We’ve continued to grow steadily during and since the pandemic. Coming out of the “home office only” times, we have made the conscious decision to not be a remote-only company. But, we are still giving people the opportunity to work from home when they prefer. In the end, it doesn’t matter that much when and where people do their best work, but meeting your colleagues face-to-face from time to time is also extremely valuable.
In recent years, we have invested heavily into improving the user experience for our platform as we recognize that ease of use is critical to upskilling for organizations. We’ve also improved our integrations and recently, we debuted KNIME Analytics Platform 5.0. We’ll continue to build on this progress over the years ahead.
Open source can be tricky at times for cybersecurity-related incidents. How can CIOs and CISOs overcome security challenges when dealing with Open Source platforms?
In my opinion, open source actually makes that easier because the code base is transparent. Just because proprietary software is hidden, doesn’t make it less vulnerable. The only difference is that potential problems are more immediately visible to everybody, but I see that more as an advantage than a disadvantage. If there is a problem in the code, the community tends to spot that fairly quickly.
You work with some of the biggest brands in the world. Could you please highlight your experience in empowering these organizations with high-quality data science-as-a-service?
We are not yet really providing our software as a service. We are beginning to, but the majority of our customers use KNIME on-premise. Also, if data science consulting services are required, we usually involve partners – in a nutshell: we provide the (data science) lego. Our customers build specific solutions with that “lego” (sometimes with the help of a partner). What we do provide as a service is a community data science workflow hub where we share with the community data science best practices and blueprints.
What has changed in the data science landscape since the launch of ChatGPT? How are you turning the throttle on Generative AI developments at KNIME?
The need to creatively find new insights in data will not be addressed by ChatGPT and similar technologies. However, the tools for doing that will benefit greatly. With our new release, our users can go both ways. We will add an integration of those technologies into KNIME so they can be used as part of a KNIME workflow. We are also adding a chat assistant that makes workflow building a lot easier.
Your advice to the data science teams on what’s the best approach to get started with the technology adoption?
I may be a tad biased, but even if you are already a programmer (and especially if you aren’t), start with a low-code platform so you can focus from day 1 on actually doing data science. With this, you don’t waste time learning how to stitch together different libraries/technologies.
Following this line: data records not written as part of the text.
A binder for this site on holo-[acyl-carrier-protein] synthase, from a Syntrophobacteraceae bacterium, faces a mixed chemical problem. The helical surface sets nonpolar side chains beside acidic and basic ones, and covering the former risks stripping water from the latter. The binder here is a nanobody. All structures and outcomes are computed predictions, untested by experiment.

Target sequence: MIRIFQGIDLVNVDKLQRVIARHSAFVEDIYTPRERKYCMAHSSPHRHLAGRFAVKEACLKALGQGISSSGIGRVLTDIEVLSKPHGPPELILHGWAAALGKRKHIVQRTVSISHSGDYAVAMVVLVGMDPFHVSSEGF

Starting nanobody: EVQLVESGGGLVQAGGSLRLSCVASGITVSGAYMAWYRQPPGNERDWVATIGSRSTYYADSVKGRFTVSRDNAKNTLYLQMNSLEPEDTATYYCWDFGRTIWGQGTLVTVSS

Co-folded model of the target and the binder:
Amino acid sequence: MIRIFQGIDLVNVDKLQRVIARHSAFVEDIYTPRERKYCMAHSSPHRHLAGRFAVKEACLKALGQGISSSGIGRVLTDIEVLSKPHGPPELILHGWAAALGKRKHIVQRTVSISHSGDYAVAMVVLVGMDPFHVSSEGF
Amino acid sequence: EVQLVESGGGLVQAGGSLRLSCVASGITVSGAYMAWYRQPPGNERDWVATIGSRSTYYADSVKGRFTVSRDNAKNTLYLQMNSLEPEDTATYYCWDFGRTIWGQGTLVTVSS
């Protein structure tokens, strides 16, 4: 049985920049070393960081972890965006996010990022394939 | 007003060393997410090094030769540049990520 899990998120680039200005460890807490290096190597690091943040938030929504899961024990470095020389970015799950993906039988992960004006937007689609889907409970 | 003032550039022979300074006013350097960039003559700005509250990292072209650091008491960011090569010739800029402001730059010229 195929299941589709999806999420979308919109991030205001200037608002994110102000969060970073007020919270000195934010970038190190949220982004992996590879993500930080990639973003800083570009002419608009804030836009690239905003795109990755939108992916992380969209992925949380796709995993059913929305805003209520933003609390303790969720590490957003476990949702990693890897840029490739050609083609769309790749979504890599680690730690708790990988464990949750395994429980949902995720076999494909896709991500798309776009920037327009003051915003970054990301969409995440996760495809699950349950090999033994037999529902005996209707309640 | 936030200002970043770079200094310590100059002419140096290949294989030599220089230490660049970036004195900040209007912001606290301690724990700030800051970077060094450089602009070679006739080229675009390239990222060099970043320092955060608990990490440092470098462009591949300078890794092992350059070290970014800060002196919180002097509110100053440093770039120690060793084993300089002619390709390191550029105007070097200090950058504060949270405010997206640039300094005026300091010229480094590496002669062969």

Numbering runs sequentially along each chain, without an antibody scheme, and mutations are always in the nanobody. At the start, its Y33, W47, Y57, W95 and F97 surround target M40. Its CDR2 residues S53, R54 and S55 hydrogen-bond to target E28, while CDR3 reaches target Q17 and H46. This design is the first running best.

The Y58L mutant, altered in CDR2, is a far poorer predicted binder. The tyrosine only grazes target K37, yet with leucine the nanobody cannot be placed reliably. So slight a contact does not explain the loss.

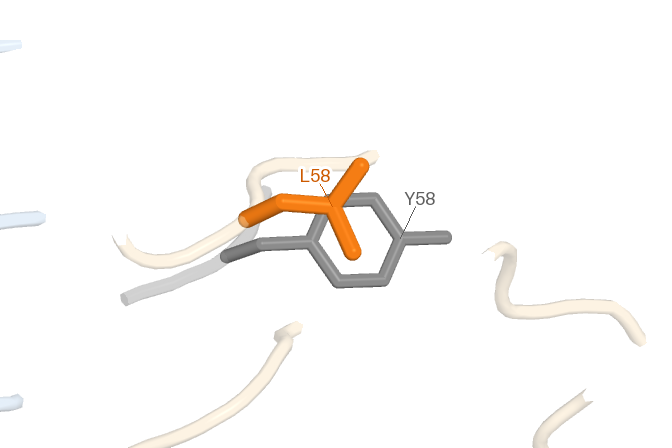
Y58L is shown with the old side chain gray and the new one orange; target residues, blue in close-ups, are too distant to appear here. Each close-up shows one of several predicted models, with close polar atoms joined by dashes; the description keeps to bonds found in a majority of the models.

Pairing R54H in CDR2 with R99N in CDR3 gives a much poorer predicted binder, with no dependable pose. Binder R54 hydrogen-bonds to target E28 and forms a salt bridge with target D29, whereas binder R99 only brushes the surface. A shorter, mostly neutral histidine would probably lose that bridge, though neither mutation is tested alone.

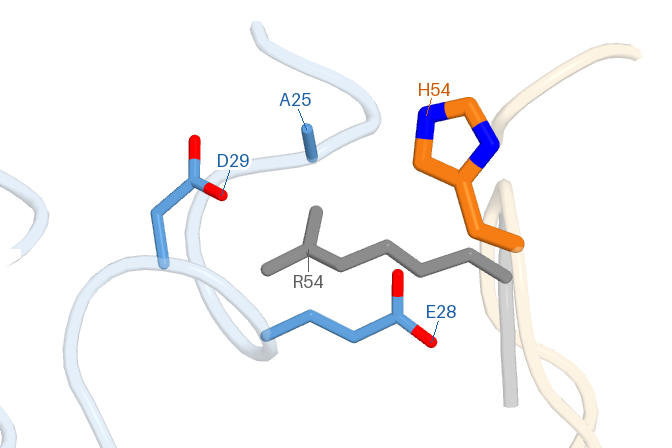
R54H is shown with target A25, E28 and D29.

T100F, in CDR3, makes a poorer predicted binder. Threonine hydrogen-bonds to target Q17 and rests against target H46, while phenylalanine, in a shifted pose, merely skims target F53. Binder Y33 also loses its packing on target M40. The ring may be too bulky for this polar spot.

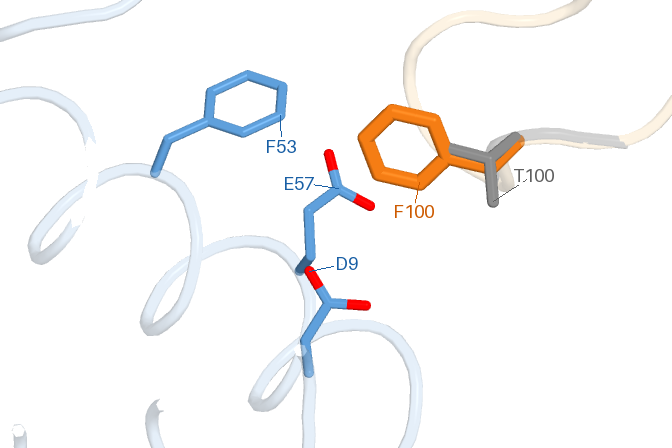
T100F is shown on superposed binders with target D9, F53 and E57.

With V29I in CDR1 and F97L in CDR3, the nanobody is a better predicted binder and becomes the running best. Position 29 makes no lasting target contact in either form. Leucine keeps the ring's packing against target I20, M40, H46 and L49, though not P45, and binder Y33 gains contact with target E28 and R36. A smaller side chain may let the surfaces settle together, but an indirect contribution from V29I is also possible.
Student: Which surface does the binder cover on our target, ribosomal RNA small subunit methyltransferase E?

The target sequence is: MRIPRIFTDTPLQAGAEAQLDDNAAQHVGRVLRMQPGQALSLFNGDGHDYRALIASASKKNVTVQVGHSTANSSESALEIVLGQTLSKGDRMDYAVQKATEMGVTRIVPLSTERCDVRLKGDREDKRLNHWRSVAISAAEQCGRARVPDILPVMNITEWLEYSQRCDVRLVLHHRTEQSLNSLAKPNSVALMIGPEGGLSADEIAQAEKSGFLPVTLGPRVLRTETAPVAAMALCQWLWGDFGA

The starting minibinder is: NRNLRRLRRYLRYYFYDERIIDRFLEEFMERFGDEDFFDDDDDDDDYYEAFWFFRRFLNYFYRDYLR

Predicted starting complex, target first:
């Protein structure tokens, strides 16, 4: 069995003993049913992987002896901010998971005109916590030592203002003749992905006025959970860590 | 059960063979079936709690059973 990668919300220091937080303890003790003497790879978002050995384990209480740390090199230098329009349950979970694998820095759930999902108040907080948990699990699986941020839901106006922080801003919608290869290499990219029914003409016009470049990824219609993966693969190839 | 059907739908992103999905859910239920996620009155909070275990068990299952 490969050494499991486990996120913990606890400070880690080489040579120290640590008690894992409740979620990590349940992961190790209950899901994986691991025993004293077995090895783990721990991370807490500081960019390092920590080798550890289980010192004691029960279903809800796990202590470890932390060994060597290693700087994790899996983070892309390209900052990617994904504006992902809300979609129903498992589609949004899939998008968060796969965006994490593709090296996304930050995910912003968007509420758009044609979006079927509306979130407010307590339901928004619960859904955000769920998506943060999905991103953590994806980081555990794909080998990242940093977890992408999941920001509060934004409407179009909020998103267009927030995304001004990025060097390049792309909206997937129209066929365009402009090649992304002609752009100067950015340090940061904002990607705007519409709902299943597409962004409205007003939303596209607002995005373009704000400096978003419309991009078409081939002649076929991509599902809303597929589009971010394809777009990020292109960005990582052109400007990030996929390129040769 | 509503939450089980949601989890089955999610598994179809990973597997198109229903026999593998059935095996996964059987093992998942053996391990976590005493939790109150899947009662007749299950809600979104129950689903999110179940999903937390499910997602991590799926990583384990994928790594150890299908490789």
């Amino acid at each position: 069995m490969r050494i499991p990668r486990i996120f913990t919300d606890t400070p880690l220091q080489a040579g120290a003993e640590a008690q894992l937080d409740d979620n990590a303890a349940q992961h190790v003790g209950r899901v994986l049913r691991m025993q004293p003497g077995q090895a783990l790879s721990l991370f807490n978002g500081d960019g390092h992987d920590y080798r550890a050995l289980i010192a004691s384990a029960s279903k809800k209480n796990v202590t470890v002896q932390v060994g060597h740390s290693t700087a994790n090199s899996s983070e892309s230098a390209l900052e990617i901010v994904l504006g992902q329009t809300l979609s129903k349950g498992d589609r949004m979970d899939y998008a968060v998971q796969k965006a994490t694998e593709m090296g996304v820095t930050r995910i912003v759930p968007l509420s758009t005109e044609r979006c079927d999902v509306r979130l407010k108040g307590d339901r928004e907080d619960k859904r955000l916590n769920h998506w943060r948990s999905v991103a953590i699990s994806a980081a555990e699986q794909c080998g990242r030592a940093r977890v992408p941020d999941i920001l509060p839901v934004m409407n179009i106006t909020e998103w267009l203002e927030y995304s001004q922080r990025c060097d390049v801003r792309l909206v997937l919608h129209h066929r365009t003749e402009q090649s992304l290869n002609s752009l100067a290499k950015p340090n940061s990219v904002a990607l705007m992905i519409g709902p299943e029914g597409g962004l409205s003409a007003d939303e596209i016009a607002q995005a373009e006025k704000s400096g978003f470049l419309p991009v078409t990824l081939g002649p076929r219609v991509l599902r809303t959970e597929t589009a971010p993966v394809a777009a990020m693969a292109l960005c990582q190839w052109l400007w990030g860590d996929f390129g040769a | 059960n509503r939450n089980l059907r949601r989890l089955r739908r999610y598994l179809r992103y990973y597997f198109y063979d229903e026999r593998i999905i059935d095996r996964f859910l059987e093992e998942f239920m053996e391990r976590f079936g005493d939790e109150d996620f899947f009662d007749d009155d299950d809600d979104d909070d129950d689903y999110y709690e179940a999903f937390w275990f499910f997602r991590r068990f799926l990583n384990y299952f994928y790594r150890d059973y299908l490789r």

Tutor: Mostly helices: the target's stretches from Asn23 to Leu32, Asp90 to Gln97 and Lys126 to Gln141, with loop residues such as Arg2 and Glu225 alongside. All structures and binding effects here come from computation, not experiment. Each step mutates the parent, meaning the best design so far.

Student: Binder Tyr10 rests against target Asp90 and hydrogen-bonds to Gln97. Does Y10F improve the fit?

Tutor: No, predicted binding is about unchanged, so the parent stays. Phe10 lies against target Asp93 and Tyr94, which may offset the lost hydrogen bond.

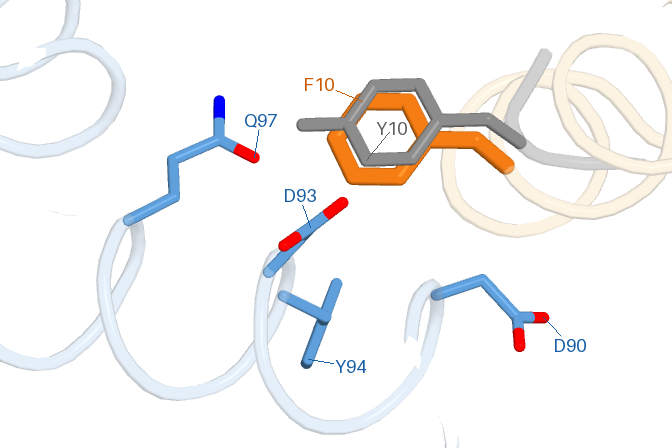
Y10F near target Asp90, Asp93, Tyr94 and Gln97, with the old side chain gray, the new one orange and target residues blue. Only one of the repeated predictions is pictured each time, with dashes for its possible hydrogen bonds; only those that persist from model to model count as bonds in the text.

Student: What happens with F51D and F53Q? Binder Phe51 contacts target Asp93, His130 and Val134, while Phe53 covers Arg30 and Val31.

Data Science, if done properly, is complex enough, make sure you focus on learning what those methods do and not how they are doing it.
Your predictions on the future of data science for Edge and Quantum Computing domains:
We are already seeing the future of data science on the edge – lots of our users are deploying created models to devices.
As for Quantum Computing – while it’s not my area of expertise, I could see some of the more cumbersome data science model searches being solved almost instantaneously but that’s the obvious one. However, since data science is often about finding the unexpected, I am not sure I see how quantum effects can help.
Do you have an AI roadmap in place at KNIME—what does it look like?
We tend to provide integrations for all relevant technologies into KNIME. We did that during the big data hype, we have done that with a lot of the relevant deep learning environments (first DL4J, later Tensorflow, and Keras), and we are now doing this with the LLMs and other developments. I am not sure I dare to predict what this will look like in 2-3 years, but I foresee more of an augmentation than a replacement: both on the actual data science toolbox and also on the way people build data science applications and services.
- Burn the midnight candle or soak in the sun?
- I am a sun guy.
- Coffee, or Tea?
- And both with milk 🙂
- Your favorite KNIME offering that you want everyone to know about?
- The Parallel Chunker Node Pair. I think that’s the last piece of tech that still has code written by me. I hope…
- First memorable experience in your career as a technology leader?
- When the head of the IT department showed up in my cubicle 5 minutes after I sent them an email from root@…com (it was a large, large tech company – and yes, that was 20+ years ago).
- One thing you remember about your employee (s):
- Smart & No-BS. A great bunch of people!
- Most useful app that you currently use:
- Pokemon Go. It keeps me walking every day…
Thank you, Michael! That was fun and we hope to see you back on cioinfluence.com soon.